> [Records from a collection]:
=== Section Start ===

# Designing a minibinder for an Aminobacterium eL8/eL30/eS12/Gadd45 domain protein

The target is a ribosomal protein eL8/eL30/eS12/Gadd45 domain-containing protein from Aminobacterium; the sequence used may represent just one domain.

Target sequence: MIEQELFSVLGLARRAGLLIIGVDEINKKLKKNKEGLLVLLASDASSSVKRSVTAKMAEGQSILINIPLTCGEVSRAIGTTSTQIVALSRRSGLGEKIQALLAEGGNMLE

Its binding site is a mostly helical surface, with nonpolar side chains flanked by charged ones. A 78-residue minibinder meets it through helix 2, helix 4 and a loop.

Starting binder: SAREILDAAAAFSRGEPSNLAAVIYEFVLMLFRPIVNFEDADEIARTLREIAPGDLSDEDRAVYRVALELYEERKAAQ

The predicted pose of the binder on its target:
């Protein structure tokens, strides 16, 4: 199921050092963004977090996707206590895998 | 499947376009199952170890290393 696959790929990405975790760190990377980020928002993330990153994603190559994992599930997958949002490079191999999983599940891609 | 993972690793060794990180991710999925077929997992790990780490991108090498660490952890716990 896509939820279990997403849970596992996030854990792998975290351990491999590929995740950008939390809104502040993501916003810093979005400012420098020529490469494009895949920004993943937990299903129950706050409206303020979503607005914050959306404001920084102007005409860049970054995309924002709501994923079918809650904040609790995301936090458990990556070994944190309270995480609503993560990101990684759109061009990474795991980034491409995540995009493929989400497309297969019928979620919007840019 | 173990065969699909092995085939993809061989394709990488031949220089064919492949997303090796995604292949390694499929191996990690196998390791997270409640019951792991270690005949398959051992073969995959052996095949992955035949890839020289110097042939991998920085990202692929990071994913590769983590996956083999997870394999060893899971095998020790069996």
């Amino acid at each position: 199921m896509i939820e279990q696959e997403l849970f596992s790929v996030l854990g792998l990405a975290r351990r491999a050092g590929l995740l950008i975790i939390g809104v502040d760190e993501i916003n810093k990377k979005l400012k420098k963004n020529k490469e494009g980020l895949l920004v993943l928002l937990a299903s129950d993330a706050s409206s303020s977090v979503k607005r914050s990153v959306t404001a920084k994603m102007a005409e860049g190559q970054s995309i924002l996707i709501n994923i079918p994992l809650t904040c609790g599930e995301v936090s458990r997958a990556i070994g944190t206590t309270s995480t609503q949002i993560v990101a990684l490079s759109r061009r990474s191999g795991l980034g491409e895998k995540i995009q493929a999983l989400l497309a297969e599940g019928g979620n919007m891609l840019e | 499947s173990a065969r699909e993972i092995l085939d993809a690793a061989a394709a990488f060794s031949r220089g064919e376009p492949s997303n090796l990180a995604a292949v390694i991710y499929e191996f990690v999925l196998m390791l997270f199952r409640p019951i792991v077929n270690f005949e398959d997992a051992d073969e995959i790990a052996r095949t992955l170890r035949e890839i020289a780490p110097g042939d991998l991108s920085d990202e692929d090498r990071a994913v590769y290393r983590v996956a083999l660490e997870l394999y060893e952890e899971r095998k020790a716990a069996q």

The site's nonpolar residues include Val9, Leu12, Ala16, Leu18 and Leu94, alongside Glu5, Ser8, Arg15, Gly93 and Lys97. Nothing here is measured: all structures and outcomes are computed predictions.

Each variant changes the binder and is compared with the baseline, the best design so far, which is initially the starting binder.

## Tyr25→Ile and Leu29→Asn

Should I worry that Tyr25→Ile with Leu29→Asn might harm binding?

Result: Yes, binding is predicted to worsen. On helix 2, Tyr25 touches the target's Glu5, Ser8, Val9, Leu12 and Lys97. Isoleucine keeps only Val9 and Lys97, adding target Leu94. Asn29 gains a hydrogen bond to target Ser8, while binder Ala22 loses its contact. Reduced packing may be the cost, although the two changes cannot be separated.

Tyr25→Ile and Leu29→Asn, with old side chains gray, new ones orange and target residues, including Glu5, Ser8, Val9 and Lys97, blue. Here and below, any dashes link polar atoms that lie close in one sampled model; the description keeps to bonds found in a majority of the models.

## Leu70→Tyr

=== Section End ===
=== Section Start ===

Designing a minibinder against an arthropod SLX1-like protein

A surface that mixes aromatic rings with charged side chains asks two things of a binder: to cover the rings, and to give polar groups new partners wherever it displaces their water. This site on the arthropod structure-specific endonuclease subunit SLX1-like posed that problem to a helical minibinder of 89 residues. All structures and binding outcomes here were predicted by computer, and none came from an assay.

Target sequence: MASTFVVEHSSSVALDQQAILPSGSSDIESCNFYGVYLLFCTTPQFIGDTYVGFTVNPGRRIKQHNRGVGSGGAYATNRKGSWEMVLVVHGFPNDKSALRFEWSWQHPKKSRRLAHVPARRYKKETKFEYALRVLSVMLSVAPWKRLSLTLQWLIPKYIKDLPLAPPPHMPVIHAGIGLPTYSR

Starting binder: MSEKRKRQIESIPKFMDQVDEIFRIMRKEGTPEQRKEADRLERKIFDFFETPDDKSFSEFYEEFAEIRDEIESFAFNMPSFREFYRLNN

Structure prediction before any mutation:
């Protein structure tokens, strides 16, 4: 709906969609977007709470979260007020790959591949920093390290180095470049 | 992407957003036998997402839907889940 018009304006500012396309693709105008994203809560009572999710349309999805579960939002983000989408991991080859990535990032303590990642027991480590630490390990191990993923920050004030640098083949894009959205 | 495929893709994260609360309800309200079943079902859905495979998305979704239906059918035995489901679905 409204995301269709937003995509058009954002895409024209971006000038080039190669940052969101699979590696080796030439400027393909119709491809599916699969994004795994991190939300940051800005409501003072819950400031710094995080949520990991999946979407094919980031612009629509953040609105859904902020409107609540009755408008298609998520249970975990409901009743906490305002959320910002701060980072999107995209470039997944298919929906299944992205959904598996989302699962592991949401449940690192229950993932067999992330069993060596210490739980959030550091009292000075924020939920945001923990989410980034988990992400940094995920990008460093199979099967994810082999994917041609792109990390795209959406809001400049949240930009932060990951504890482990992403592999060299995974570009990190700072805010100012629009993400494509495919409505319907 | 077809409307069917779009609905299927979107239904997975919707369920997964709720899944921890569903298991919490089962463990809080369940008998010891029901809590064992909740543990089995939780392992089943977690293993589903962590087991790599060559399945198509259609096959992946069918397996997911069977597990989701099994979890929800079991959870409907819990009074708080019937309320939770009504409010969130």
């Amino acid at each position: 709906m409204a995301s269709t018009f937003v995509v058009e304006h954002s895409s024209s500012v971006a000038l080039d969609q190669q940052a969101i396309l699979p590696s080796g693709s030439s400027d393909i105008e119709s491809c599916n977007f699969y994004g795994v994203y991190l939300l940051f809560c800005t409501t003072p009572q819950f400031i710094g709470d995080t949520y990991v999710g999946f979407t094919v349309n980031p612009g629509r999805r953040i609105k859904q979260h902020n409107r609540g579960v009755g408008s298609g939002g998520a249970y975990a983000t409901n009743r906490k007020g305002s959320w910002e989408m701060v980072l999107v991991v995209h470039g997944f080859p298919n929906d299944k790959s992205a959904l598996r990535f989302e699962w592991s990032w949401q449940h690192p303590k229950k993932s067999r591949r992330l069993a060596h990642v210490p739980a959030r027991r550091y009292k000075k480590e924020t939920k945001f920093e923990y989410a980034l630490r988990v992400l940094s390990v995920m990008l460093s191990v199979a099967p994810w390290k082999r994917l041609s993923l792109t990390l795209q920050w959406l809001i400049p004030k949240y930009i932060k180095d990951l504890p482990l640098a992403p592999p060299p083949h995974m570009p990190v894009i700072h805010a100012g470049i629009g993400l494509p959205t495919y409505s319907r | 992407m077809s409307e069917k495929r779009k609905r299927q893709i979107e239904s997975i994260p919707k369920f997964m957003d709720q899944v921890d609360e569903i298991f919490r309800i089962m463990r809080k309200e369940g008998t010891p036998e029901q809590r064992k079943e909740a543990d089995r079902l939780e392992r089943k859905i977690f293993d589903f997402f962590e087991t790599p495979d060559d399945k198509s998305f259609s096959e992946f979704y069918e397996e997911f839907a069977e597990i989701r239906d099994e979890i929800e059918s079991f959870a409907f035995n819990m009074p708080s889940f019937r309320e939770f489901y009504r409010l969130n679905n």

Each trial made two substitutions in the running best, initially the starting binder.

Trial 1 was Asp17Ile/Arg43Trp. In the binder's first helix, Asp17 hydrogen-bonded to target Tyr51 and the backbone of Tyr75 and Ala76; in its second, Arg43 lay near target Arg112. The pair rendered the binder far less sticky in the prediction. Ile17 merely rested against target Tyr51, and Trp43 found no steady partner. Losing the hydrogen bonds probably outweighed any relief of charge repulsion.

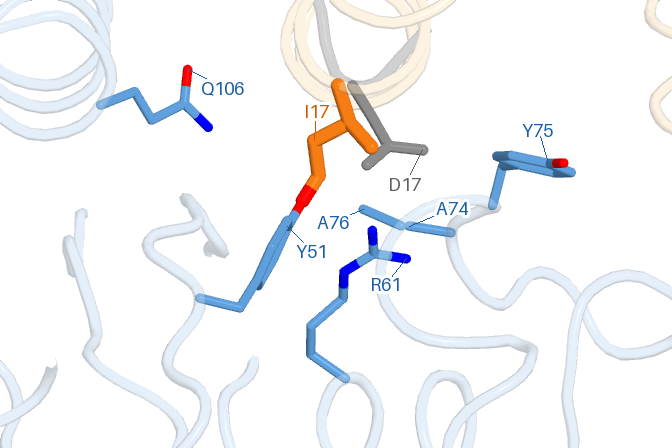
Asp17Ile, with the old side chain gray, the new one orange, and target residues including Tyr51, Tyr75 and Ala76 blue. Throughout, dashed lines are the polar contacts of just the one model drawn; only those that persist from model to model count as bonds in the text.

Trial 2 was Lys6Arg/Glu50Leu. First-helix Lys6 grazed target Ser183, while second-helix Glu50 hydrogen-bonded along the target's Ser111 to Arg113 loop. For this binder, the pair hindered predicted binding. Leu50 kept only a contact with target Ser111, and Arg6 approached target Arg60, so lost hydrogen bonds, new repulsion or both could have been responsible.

=== Section End ===
=== Section Start ===

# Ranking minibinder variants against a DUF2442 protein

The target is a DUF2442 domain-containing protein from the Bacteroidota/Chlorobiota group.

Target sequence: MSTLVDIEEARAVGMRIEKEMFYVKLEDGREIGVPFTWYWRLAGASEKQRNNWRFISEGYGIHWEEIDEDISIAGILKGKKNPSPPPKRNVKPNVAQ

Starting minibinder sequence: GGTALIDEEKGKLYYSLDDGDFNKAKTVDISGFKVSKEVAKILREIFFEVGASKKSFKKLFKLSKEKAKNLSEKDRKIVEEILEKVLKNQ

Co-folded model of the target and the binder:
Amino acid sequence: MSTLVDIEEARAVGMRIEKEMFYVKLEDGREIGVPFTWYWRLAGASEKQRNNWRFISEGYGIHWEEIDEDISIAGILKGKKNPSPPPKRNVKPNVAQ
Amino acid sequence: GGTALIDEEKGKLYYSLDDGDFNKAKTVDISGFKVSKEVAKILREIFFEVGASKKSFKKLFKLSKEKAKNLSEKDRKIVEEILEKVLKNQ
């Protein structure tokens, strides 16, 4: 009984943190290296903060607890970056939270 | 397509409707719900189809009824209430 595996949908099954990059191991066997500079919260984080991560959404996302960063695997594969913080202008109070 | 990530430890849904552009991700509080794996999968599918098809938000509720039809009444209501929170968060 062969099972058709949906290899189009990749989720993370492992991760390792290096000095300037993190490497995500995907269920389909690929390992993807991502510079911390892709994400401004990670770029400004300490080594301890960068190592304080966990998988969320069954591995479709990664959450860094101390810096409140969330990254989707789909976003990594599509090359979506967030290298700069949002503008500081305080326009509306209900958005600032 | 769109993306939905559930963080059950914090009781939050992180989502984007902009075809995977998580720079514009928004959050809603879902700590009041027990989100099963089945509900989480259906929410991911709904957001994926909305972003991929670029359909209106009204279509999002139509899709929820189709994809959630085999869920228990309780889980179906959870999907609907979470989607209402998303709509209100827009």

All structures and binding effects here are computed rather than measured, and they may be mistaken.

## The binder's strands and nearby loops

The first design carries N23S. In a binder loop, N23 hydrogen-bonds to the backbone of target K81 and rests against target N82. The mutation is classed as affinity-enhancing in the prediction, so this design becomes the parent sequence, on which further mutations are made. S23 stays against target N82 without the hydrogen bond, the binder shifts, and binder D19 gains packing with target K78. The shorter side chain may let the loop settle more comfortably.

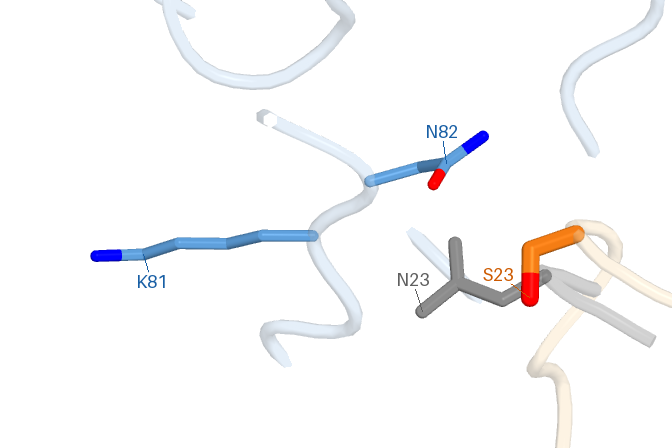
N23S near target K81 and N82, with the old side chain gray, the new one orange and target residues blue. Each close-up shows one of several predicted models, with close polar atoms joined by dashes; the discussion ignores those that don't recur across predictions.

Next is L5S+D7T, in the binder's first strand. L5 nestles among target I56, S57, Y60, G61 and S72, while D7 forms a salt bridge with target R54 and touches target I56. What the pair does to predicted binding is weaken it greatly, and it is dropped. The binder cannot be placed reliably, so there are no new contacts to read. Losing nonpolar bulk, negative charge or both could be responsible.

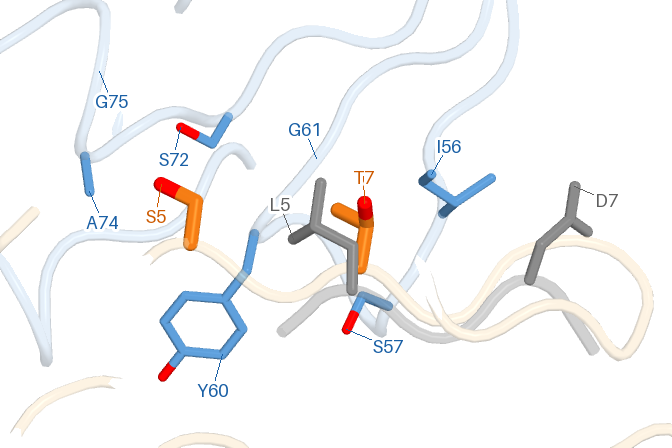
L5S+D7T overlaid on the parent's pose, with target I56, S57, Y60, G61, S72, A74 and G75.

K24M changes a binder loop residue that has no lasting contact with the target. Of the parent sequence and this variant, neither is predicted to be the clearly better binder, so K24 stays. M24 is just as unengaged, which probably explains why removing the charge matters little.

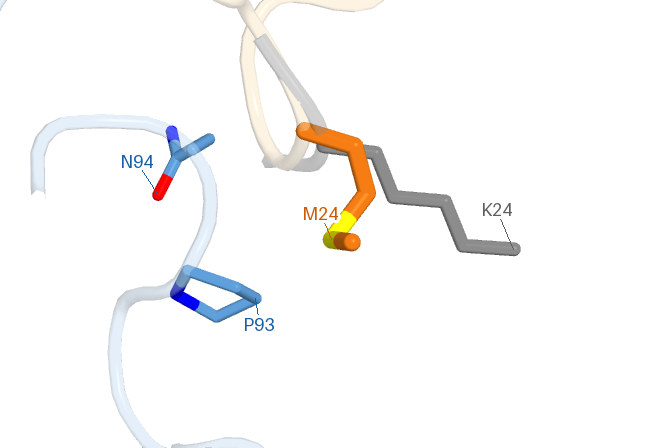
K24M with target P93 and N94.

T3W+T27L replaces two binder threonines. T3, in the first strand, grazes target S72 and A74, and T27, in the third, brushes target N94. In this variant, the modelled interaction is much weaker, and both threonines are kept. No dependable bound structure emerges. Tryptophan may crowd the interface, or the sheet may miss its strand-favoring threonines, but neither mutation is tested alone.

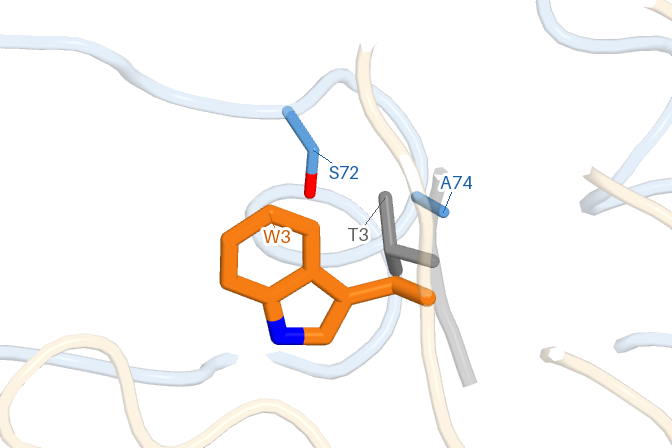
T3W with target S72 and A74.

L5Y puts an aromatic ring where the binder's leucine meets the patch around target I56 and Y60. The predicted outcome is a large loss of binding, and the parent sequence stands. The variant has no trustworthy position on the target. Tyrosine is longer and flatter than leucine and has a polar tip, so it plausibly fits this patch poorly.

=== Section End ===

> [Task prompt]:
All lines above with "domain" in them should be returned.

> [Result of this exercise]:
# Designing a minibinder for an Aminobacterium eL8/eL30/eS12/Gadd45 domain protein
The target is a ribosomal protein eL8/eL30/eS12/Gadd45 domain-containing protein from Aminobacterium; the sequence used may represent just one domain.
The target is a DUF2442 domain-containing protein from the Bacteroidota/Chlorobiota group.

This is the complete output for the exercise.